Fig. 3. HPP decadal impact.

a The top 15 neXtProt protein descriptor groups/families with the highest number of 2020 PE2,3,4 missing protein members (i.e., lacking high-stringency PE1 evidence of protein existence data; magenta, left) and the top 15 protein descriptor groups that have been upgraded to PE1 since 2011 (green, right). The data illustrates that the OR family has the highest number of 2020 missing PE2,3,4 proteins (magenta bars) and the Zn finger protein family has the highest number of discovered PE2,3,4 entries upgraded to PE1 since 2011 b Human chromosomal distribution of the OR and Zn finger families neXtProt protein descriptor groups/families. This example data clearly illustrates that the positioning of multiple ORs (magenta vertical bars) or Zn finger protein-coding genes (green vertical bars) on certain chromsomes explains why Chr 11 appears more resistant and Chr 19 more susceptible to PE1 discovery over the decade.

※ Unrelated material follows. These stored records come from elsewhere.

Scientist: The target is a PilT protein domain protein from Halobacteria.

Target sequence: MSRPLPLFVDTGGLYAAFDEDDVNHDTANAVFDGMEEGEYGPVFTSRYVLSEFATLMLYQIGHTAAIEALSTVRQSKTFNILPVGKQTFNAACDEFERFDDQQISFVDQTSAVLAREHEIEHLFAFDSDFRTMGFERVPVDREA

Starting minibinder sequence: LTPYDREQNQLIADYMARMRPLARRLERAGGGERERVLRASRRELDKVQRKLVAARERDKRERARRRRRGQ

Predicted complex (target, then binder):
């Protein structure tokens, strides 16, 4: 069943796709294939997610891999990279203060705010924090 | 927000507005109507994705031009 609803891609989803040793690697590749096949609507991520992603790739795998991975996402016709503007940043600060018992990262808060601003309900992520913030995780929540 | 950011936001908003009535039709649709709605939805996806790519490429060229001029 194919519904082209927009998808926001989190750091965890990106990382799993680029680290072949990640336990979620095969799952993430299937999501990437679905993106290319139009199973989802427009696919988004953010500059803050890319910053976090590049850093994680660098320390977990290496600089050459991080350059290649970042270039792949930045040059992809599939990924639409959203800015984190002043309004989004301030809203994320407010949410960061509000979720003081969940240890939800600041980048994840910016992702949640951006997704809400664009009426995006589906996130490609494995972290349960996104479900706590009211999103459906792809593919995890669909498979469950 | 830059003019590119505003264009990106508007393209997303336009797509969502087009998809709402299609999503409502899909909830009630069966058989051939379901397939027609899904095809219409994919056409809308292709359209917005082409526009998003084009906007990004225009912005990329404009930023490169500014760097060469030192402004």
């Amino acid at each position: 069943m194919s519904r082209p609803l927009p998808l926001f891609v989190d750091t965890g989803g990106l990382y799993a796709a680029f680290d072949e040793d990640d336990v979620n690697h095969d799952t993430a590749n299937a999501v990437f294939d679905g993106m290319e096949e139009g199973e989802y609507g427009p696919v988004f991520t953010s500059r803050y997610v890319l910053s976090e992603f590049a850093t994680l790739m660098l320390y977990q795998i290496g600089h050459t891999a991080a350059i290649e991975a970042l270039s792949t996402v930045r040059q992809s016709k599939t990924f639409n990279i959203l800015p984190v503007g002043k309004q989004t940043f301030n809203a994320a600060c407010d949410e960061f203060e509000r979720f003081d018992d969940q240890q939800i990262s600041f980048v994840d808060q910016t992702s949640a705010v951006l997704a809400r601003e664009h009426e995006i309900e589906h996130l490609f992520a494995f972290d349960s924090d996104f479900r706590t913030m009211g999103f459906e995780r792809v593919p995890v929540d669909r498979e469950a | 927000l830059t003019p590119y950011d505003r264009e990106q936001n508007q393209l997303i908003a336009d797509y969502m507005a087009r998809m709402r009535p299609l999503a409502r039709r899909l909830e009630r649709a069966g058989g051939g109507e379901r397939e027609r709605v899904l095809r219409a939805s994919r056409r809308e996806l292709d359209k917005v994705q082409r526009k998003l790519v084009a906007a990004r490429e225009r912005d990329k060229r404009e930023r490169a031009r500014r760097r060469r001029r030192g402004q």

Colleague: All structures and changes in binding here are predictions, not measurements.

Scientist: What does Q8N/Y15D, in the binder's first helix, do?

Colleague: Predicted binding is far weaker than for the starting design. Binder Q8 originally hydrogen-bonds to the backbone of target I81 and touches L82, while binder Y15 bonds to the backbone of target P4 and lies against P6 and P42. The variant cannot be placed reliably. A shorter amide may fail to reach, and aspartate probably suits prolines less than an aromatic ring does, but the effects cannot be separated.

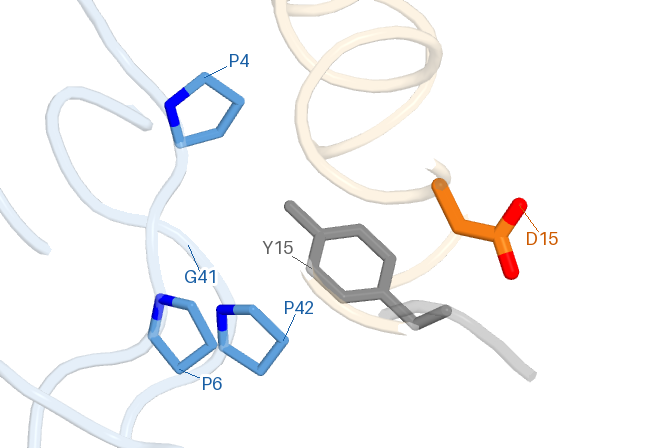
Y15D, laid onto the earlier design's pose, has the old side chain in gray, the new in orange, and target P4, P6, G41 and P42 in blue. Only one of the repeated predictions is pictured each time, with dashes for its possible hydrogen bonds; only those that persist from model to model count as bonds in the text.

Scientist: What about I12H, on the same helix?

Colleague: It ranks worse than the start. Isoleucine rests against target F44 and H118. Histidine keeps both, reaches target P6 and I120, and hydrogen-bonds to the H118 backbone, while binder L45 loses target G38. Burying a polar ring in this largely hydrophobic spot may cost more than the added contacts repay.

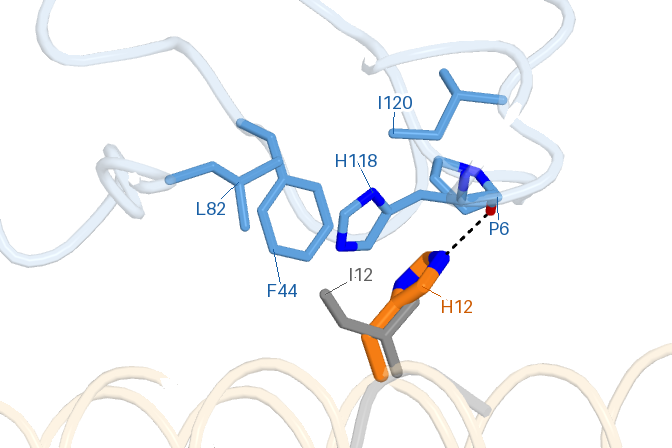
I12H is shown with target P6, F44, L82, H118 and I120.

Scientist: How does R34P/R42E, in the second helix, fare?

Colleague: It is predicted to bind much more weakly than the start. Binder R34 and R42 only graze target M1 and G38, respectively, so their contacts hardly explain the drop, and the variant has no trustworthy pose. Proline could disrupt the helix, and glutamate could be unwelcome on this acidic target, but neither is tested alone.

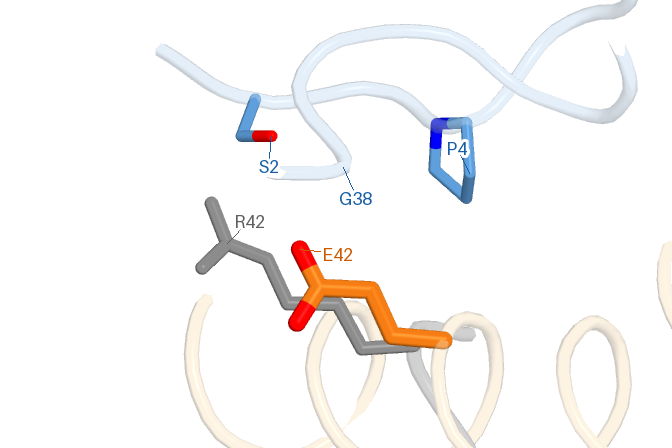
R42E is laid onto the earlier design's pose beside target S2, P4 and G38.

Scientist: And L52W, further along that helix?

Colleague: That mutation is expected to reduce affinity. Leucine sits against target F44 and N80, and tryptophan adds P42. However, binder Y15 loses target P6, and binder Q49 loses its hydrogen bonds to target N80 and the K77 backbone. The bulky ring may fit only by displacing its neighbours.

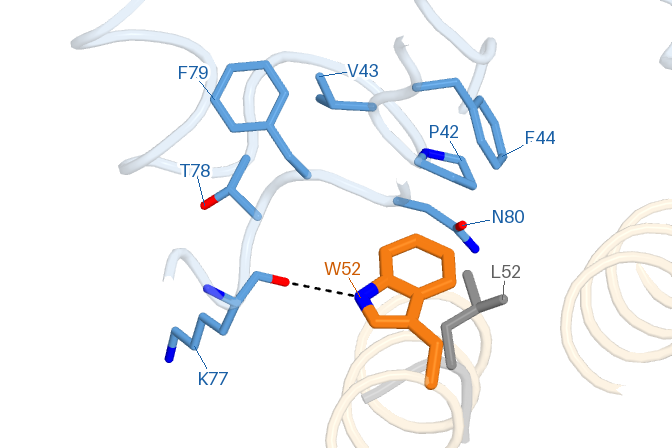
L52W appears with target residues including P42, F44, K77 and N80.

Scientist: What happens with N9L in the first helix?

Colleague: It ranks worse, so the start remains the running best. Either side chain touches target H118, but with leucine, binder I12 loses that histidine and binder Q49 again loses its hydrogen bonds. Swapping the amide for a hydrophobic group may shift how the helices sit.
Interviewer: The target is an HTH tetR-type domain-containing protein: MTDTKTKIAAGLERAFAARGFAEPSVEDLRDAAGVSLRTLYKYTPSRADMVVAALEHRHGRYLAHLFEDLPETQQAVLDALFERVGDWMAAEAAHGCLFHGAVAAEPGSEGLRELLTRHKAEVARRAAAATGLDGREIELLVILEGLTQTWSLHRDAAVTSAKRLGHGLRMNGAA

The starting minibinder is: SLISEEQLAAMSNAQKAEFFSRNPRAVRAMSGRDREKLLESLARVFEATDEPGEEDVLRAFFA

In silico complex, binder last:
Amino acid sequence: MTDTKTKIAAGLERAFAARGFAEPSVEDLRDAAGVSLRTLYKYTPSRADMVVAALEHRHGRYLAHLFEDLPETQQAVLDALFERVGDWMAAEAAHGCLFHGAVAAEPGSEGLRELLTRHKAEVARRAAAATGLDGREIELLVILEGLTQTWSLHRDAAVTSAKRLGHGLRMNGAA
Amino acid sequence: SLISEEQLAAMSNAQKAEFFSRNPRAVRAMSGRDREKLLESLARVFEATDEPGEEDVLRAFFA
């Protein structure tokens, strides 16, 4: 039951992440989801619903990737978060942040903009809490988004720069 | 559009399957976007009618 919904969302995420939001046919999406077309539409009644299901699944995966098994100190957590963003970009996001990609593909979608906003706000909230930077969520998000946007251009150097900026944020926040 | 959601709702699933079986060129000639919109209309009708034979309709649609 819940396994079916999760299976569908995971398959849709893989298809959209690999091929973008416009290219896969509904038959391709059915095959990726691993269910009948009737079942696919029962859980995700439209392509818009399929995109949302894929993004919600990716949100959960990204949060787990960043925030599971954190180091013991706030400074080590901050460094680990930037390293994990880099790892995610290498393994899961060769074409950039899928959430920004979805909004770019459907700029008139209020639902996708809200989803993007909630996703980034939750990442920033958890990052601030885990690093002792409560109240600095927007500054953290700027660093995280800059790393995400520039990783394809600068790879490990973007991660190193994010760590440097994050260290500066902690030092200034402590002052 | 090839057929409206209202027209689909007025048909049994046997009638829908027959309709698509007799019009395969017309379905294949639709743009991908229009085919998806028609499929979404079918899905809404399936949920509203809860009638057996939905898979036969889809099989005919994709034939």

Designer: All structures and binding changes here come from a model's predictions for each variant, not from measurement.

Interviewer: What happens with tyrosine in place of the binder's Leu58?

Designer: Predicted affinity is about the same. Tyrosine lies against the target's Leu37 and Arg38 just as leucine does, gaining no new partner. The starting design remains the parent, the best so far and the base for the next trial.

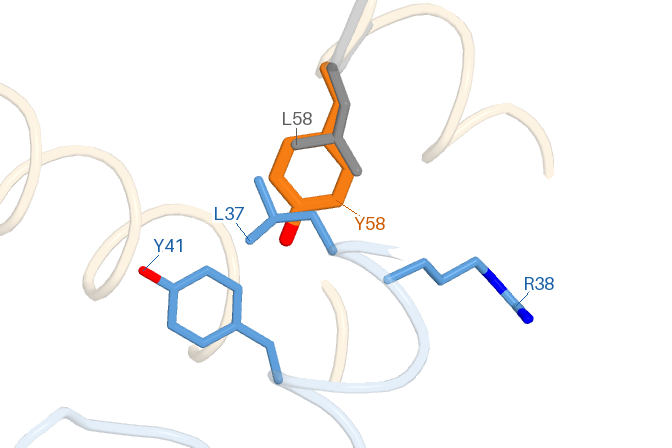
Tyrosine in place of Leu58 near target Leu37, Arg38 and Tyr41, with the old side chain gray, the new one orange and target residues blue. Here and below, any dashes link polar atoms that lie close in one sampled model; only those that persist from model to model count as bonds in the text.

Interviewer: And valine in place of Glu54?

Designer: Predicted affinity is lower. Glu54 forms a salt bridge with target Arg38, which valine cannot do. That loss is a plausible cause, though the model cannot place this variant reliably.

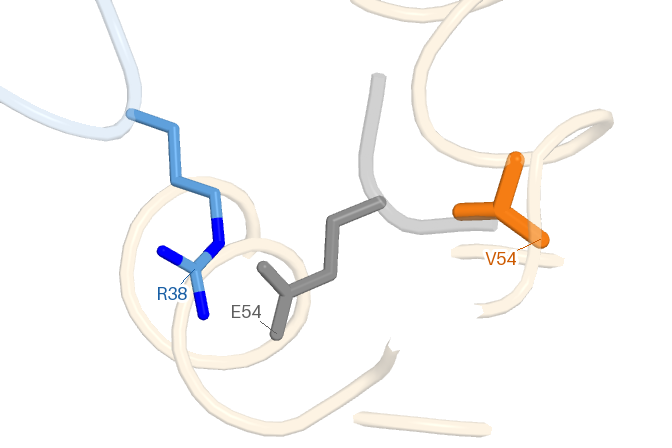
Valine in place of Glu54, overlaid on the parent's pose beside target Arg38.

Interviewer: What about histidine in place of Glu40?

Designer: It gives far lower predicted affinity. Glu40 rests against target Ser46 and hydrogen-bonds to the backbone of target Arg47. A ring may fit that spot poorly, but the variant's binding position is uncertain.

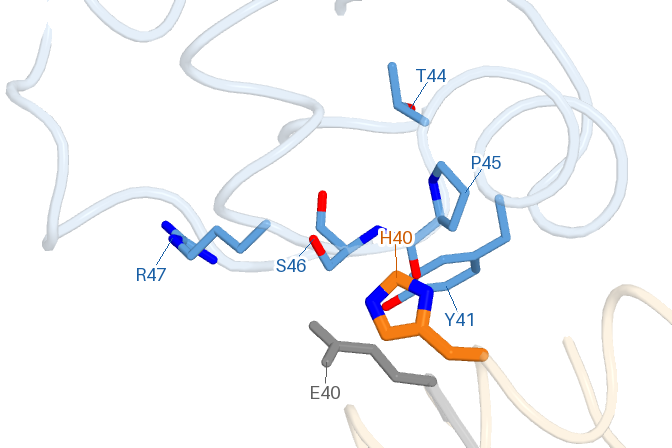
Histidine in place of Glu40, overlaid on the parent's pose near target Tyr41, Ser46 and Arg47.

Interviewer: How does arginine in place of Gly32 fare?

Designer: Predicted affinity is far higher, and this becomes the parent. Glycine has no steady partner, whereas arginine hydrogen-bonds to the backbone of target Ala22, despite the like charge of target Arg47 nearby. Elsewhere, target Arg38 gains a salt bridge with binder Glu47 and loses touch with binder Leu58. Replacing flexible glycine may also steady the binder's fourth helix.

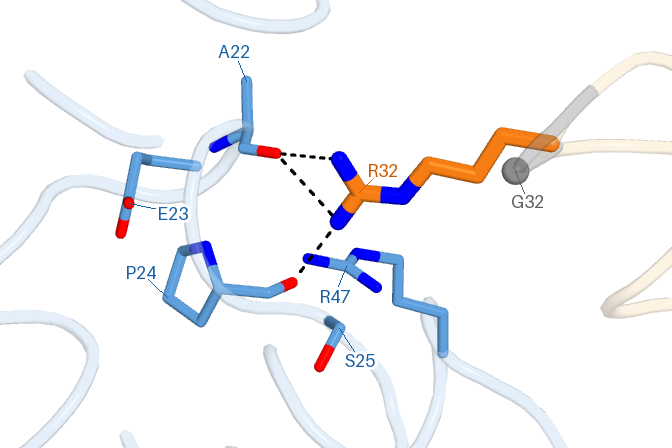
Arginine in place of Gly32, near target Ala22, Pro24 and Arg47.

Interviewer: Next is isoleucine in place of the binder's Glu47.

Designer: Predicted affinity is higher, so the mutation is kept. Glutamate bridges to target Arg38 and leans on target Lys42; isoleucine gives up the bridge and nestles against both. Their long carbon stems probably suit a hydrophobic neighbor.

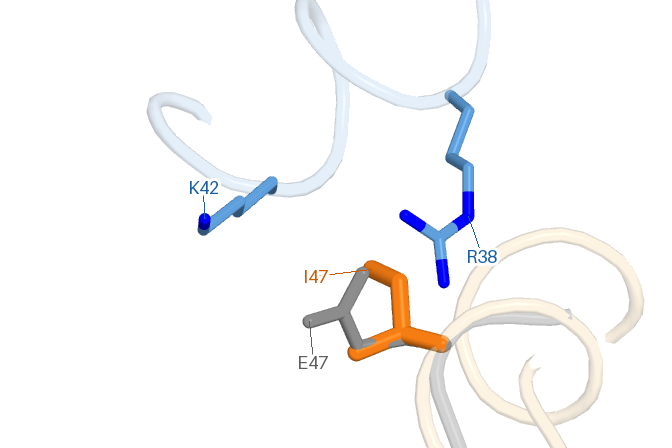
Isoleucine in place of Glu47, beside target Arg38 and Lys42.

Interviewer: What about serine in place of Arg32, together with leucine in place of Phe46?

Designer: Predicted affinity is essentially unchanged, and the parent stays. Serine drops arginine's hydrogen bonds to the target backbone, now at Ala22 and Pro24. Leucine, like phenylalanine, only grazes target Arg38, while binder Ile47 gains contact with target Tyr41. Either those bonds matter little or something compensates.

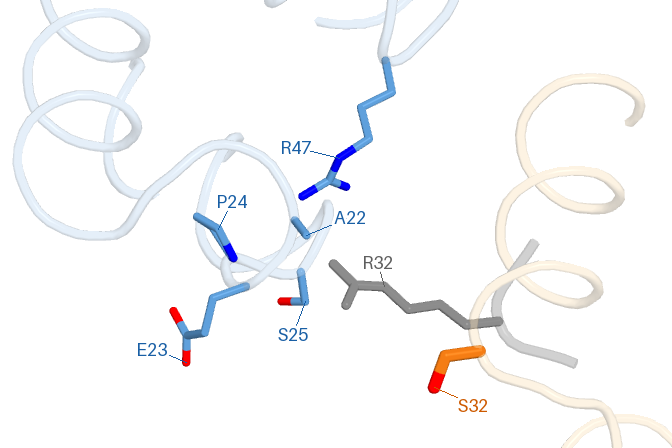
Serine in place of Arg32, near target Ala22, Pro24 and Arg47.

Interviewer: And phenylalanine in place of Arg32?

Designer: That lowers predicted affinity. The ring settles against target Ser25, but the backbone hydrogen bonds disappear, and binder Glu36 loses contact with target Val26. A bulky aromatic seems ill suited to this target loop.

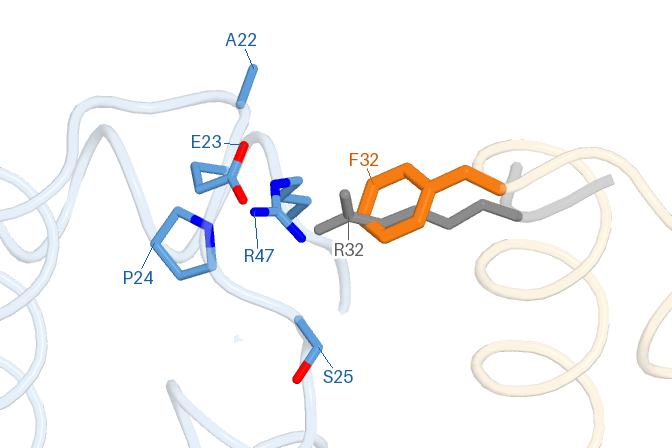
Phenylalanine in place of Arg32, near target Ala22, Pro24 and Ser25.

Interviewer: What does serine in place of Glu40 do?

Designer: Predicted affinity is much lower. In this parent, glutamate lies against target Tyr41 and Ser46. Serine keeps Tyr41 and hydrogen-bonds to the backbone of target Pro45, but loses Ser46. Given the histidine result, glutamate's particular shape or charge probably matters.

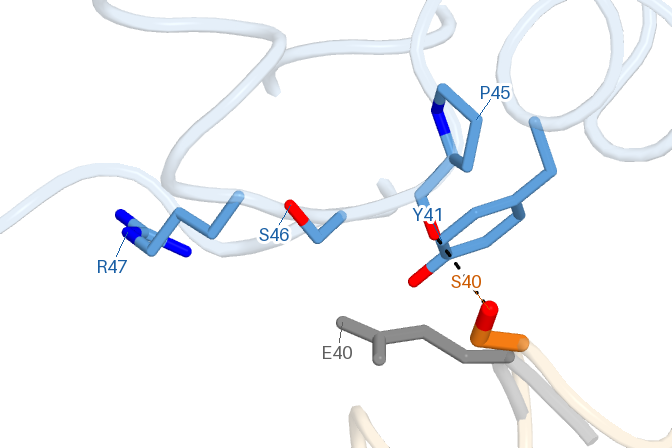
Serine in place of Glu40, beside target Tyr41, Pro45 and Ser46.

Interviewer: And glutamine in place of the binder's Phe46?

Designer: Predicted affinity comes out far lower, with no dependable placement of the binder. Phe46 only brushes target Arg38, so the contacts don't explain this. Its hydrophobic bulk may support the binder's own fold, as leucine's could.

Fig. 4. Progress in reducing the fraction of missing proteins for all human chromosomes.

a The percentage of missing proteins (PE2,3,4) relative to all protein-coding genes (PE1,2,3,4) plotted annually according to human Chrs 1–22, X and Y location from the first neXtProt release (23-08-2011) to the latest HPP reference release (17-01-2020). b The relative percentage (magenta bars) and absolute number (green dots) of all neXtProt PE2,3,4 missing protein entries specifically upgraded to PE1 since 2011 across Chrs 1–22, X and Y.

Fig. 5. Assembly of the Human Proteome Reference Library (HPRL).

Data show cumulative PubMed search references emanating since HPP launch in 2010 up until 2019. a PubMed search for the terms HPP, C-HPP and B/D-HPP (including unabbreviated version). b PubMed community-at-large bibliometric impacts that parallel the research disciplines (e.g., ‘human’ AND ‘cancer proteomics’) addressed and undertaken by key B/D-HPP teams. All B/D-HPP PubMed bibliometric searches are listed as full searches and as hyperlinked current PubMed searches on the HUPO website at https://hupo.org/HPP-HPRL/. All NCBI PubMed filters and tools are fully accessible to users and searches can be selected and modified in a user-friendly manner, allowing decadal (from 2010 to 2019) and other bibliometric analyses to be undertaken routinely. c VOSviewer HPP collaborations analysis. All co-author geographical affiliations for PubMed publications emanating from Fig. 5a were transposed onto a world map.